Sebaliknya kalau masalah agama, masalah ibadah, ditanya perintahnya, kalau ada perintah, amalkan dan laksanakan, kalau tidak ada perintah, tinggalkan. Jangan ditanya larangannya kalau masalah ibadah.
Ulama Ushul Fiqh rahimahumullah berkata :
الأَصْلُ فِي الْعِبَادَاتِ المَنْعُ إِلاَّ لِنَصٍّ وَفي الْعَادَاتِِ الإِبَاحَةُ إِلاَّ لِنَصٍّ
“Hukum asal ibadah (perkara agama) itu dilarang kecuali kalau ada nash (dalil) yang membolehkannya. Adapun hukum asal adat kebiasaan (perkara dunia) itu adalah diperbolehkan kecuali kalau ada nash yang melarangnya.”
Berkata Syekh Al Albani rahimahullah:
احفظ هذا فانه هام جدا
“Hafalkan ini, maka sesungguhnya ini sangat penting sekali“. (Attawassul wa Anwa'uhu wa Ahkamuhu hal 30).

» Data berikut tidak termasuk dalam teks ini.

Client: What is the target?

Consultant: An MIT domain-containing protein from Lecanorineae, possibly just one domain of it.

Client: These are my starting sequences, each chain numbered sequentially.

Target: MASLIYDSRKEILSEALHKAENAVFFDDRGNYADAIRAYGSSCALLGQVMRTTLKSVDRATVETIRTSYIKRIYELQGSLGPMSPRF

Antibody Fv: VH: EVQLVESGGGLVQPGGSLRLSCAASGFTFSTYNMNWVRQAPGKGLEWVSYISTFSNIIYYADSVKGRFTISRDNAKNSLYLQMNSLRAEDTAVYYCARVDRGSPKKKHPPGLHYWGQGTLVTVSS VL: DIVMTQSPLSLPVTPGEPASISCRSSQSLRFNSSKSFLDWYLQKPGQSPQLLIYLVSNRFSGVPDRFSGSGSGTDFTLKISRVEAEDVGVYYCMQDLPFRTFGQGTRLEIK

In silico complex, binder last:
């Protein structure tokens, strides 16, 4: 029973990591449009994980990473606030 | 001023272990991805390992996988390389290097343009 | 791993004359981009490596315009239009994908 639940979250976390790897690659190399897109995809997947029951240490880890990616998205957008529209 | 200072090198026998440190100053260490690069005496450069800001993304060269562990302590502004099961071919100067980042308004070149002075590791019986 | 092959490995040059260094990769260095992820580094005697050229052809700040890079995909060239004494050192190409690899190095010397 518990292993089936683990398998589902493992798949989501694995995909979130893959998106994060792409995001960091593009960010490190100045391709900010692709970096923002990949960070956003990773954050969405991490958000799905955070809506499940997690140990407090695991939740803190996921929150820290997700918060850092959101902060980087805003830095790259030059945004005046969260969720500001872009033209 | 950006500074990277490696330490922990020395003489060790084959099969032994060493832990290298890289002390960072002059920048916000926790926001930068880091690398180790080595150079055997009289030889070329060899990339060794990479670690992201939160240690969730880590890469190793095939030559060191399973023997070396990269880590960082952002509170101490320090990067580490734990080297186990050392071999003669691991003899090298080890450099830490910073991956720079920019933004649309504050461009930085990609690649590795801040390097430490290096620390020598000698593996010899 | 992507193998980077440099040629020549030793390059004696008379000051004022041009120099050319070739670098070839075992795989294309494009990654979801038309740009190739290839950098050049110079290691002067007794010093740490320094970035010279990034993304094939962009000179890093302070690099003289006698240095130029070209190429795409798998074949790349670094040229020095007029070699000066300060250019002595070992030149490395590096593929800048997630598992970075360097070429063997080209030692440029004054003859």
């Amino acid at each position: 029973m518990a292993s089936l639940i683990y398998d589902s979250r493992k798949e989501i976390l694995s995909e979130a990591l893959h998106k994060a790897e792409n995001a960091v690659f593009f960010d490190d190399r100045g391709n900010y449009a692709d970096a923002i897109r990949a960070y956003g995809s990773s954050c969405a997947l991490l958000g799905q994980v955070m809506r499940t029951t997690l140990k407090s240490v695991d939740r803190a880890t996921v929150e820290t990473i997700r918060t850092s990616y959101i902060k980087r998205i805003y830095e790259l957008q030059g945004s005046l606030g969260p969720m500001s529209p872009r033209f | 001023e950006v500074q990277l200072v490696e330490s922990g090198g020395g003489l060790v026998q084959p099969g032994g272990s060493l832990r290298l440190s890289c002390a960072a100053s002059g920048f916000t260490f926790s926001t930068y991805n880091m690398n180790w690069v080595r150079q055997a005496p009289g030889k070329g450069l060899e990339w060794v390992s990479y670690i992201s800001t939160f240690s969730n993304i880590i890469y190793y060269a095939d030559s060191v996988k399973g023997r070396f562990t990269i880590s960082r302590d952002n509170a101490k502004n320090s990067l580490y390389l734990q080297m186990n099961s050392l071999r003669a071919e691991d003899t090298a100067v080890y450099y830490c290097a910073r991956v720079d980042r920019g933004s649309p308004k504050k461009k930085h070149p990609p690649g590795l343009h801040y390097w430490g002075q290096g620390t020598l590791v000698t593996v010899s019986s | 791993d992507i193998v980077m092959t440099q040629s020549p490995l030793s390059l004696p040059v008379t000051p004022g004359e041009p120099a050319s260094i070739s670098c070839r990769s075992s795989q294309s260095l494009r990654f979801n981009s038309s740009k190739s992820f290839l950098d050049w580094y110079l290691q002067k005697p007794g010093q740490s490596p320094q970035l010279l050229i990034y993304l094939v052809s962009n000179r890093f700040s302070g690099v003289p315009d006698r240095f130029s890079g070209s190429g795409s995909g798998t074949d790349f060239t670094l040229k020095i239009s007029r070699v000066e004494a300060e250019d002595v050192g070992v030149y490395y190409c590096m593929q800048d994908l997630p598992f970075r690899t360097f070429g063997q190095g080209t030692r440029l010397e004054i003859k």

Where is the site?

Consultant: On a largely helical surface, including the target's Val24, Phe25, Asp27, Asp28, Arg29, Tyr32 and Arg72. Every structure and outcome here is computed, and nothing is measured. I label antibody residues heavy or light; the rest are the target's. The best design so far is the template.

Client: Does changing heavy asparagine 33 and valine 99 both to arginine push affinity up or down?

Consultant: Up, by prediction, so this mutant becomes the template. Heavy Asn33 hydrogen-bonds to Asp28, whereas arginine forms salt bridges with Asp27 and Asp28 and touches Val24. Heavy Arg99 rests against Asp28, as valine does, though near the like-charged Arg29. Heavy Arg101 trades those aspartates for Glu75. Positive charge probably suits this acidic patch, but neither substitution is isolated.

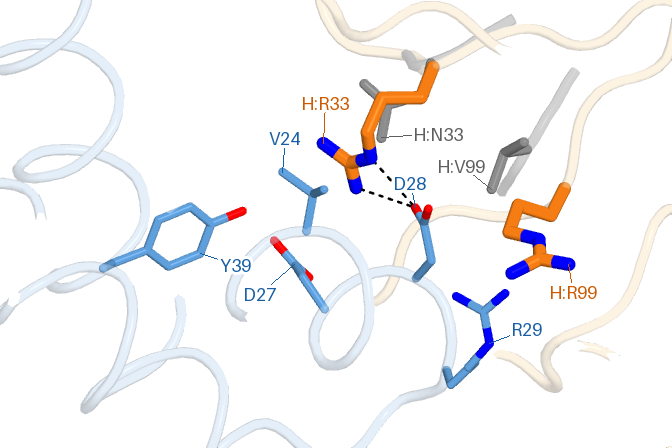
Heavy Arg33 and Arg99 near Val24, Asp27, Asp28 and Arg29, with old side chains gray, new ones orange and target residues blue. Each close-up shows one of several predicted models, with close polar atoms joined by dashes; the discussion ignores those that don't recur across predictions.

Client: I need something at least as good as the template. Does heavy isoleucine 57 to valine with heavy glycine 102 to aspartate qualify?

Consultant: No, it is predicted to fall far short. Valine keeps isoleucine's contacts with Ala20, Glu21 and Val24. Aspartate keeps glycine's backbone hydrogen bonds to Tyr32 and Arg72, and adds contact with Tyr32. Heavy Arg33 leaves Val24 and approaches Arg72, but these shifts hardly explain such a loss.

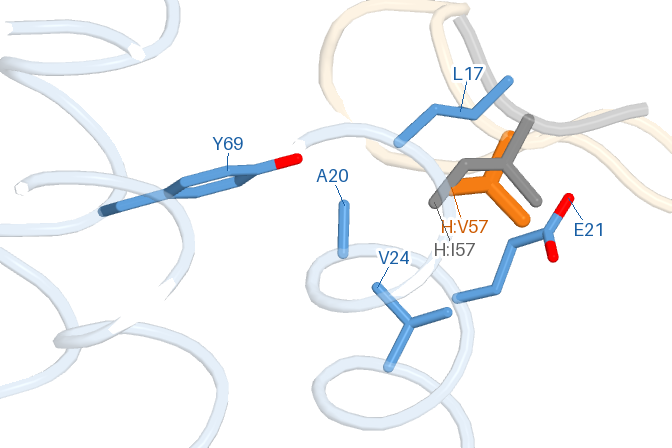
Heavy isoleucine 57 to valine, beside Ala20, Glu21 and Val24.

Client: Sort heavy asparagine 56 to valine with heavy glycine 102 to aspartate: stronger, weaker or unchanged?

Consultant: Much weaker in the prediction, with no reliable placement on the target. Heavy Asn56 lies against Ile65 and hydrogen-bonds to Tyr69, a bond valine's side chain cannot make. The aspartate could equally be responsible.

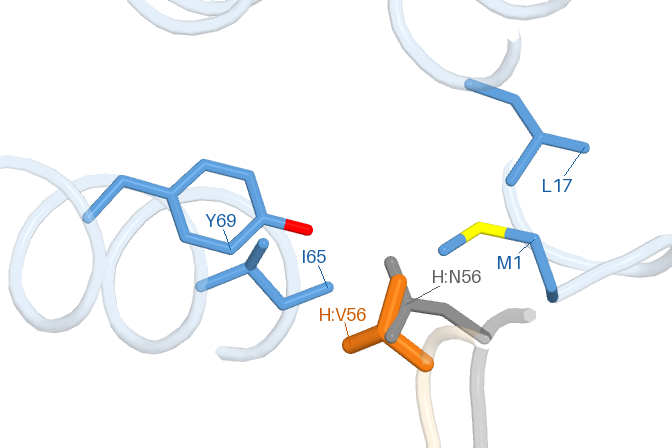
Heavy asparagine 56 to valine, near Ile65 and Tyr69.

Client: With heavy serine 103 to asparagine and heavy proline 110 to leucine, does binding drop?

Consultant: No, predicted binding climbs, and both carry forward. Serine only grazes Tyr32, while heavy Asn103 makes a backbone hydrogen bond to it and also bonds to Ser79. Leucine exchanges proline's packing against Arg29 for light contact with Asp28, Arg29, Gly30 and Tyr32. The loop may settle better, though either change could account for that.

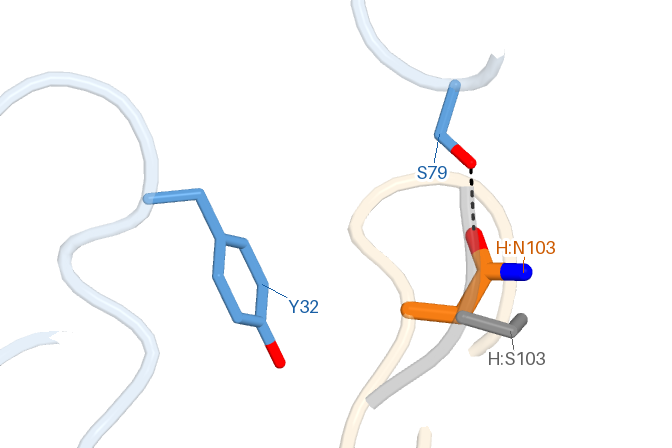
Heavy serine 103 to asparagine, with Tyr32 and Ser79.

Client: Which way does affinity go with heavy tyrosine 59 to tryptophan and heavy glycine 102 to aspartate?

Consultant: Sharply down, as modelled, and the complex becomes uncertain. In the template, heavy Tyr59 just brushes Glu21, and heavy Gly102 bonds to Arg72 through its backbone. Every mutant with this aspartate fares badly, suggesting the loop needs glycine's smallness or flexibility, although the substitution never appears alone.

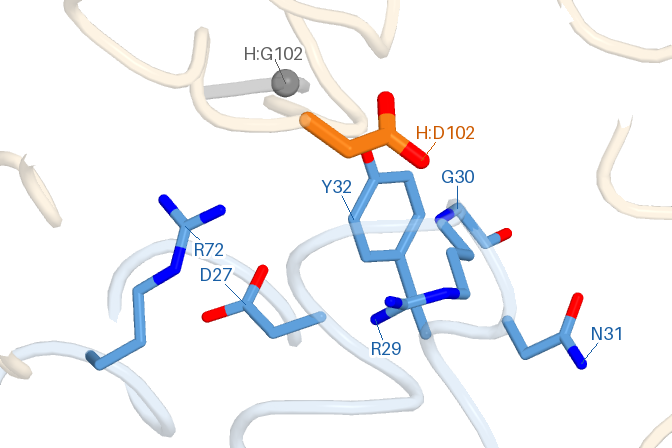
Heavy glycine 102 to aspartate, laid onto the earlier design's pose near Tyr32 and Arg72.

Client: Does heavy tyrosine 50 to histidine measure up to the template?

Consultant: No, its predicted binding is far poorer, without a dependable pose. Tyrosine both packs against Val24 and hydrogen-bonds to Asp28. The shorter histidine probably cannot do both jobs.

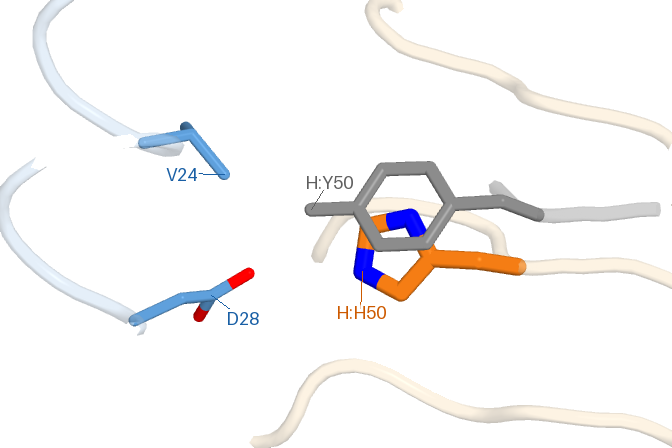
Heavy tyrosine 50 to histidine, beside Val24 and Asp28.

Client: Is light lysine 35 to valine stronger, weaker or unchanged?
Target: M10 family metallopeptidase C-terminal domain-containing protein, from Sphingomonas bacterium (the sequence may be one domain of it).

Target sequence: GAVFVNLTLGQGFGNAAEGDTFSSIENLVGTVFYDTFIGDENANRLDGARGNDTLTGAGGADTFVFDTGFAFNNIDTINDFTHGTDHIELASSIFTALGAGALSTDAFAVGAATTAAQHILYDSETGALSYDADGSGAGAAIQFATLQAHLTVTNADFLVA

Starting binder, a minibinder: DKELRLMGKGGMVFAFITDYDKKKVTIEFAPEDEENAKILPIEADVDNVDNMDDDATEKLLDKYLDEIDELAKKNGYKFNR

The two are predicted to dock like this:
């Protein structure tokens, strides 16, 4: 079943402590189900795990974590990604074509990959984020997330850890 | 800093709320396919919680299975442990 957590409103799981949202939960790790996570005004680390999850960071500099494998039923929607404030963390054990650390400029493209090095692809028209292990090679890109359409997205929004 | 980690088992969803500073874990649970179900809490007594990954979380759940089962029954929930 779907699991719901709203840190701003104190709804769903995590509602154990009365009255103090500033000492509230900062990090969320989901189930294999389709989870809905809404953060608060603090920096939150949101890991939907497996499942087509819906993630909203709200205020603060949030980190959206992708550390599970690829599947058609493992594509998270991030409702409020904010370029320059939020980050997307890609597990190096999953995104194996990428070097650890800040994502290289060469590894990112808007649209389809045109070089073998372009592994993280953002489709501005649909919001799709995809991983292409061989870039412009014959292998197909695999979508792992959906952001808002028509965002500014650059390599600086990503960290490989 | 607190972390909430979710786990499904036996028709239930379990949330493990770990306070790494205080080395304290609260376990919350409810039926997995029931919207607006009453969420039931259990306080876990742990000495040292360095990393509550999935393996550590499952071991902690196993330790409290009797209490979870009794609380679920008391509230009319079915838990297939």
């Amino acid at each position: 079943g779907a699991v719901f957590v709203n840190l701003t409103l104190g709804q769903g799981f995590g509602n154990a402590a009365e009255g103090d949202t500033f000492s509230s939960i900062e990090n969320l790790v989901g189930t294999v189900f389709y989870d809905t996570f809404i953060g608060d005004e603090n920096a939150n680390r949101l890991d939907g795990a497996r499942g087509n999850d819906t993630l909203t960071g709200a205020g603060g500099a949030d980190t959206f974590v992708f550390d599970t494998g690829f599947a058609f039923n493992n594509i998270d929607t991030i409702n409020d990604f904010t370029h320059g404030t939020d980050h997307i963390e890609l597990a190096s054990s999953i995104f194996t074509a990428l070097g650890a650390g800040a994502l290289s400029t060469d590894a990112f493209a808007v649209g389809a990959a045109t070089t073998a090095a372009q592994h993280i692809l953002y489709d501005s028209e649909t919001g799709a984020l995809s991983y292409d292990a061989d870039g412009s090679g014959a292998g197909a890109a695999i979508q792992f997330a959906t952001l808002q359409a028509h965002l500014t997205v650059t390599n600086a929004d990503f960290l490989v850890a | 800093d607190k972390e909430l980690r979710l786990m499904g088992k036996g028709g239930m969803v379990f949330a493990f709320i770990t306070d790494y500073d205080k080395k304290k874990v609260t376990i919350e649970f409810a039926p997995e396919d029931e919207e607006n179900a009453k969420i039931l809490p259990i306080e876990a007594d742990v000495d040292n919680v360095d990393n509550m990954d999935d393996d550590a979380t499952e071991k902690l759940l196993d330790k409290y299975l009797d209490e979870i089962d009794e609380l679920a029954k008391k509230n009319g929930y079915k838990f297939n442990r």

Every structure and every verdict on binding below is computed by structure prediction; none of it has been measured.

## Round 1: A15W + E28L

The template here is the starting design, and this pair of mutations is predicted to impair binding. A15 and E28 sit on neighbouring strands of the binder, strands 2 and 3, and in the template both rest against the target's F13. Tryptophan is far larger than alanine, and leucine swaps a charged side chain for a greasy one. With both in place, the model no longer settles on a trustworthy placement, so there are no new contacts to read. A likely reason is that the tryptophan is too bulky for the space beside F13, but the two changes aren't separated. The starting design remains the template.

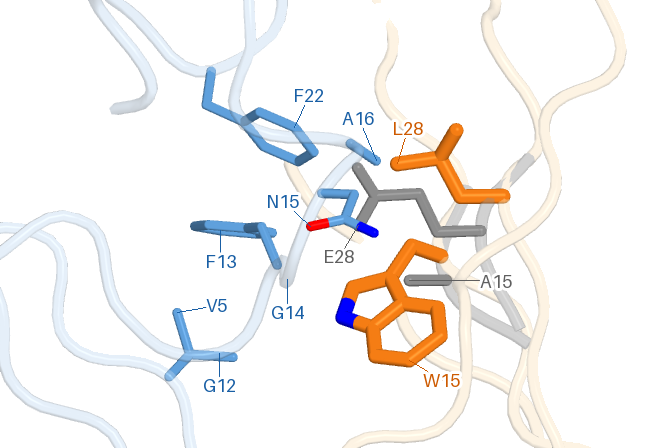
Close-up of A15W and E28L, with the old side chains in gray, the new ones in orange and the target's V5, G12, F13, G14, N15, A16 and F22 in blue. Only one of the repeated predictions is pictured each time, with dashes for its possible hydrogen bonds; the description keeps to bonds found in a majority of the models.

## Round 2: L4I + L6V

Contoh MUSIK misalkan. Ini masalah dunia atau masalah agama? Mungkin ada yang jawab, ini masalah dunia. Kalau masalah dunia, berarti harus ditanya larangannya. Adakah larangannya musik? Maka jawabannya, ada larangannya. Apa dalilnya?
Rasulullah shalallahu alaihi wa sallam bersabda :
ليكونن من أمتي أقوام يستحلون الحر والحرير والخمر والمعازف
“Sungguh akan ada sebagian dari umatku yang menghalalkan zina, sutera, minuman keras, dan alat-alat musik“. (HR. Bukhari).
Contoh lain, DEMOKRASI. Ini perkara dunia atau perkara ibadah (agama) ? Kalau jawabannya ini perkara dunia, kita lihat ada larangannya tidak?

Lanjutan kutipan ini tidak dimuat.